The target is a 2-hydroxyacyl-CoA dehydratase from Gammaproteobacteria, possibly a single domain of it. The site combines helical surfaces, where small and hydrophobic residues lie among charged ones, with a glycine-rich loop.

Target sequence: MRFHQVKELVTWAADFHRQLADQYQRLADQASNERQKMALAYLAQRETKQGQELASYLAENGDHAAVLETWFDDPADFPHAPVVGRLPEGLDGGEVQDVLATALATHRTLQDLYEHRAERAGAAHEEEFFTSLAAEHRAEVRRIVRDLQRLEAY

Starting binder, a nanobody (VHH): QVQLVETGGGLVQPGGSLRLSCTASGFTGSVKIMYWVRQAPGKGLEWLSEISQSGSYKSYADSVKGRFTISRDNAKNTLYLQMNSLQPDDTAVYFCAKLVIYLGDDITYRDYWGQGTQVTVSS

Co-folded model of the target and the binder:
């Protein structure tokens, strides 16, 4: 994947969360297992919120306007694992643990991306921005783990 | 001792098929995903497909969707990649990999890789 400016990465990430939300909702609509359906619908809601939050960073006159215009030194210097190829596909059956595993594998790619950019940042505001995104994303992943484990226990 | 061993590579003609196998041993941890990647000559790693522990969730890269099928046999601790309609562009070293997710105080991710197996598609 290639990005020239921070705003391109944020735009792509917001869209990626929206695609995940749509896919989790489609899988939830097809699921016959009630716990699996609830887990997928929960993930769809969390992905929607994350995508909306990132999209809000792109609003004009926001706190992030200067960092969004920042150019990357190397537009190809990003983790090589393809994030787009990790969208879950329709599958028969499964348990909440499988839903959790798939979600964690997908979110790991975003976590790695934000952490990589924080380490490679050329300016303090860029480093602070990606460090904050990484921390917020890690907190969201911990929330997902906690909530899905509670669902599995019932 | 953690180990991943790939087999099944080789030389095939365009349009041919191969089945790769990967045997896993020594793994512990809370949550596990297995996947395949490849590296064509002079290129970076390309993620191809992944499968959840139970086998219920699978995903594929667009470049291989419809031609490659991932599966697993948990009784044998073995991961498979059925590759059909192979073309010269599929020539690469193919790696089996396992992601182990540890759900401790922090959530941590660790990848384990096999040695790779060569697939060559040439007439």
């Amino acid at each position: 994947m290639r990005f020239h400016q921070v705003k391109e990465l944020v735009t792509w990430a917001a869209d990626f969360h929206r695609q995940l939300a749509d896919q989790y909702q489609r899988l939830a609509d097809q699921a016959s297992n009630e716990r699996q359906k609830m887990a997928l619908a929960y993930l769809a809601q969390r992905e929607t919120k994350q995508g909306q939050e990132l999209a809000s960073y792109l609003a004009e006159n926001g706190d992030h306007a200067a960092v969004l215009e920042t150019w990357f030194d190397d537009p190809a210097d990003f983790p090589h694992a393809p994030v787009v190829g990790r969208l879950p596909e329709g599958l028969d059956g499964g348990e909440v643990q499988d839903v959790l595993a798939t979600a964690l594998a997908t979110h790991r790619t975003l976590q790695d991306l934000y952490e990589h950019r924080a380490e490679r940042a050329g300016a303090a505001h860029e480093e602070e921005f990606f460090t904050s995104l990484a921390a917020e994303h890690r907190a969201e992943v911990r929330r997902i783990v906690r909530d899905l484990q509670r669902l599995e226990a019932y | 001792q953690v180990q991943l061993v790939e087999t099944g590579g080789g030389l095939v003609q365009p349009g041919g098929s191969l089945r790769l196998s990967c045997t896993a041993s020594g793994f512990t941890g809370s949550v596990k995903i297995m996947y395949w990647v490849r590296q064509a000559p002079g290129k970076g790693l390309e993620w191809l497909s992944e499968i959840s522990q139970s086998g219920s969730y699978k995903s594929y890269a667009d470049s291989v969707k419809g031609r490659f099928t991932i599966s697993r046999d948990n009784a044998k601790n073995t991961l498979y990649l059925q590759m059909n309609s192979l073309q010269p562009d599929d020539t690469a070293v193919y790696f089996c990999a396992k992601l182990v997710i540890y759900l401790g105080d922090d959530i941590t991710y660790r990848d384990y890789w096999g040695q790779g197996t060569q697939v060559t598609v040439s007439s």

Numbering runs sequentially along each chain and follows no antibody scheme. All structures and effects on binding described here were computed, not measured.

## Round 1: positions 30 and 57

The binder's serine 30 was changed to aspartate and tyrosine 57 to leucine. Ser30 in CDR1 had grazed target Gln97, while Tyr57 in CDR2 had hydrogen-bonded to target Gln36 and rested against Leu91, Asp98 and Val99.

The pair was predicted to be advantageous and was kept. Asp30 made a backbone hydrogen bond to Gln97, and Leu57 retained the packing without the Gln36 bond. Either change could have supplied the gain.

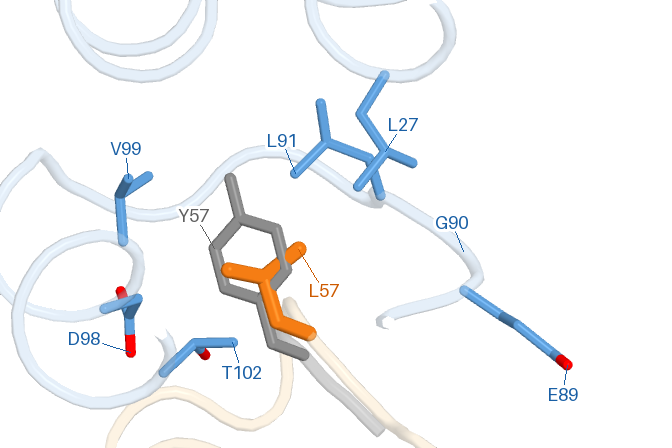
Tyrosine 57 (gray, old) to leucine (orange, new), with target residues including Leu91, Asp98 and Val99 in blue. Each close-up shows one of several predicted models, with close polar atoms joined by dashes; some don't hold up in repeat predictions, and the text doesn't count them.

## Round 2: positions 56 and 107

TASK DESCRIPTION -
In the entries above, which lines hold the word "positions"? Copy them out.

RESULT BELOW -
## Round 1: positions 30 and 57
## Round 2: positions 56 and 107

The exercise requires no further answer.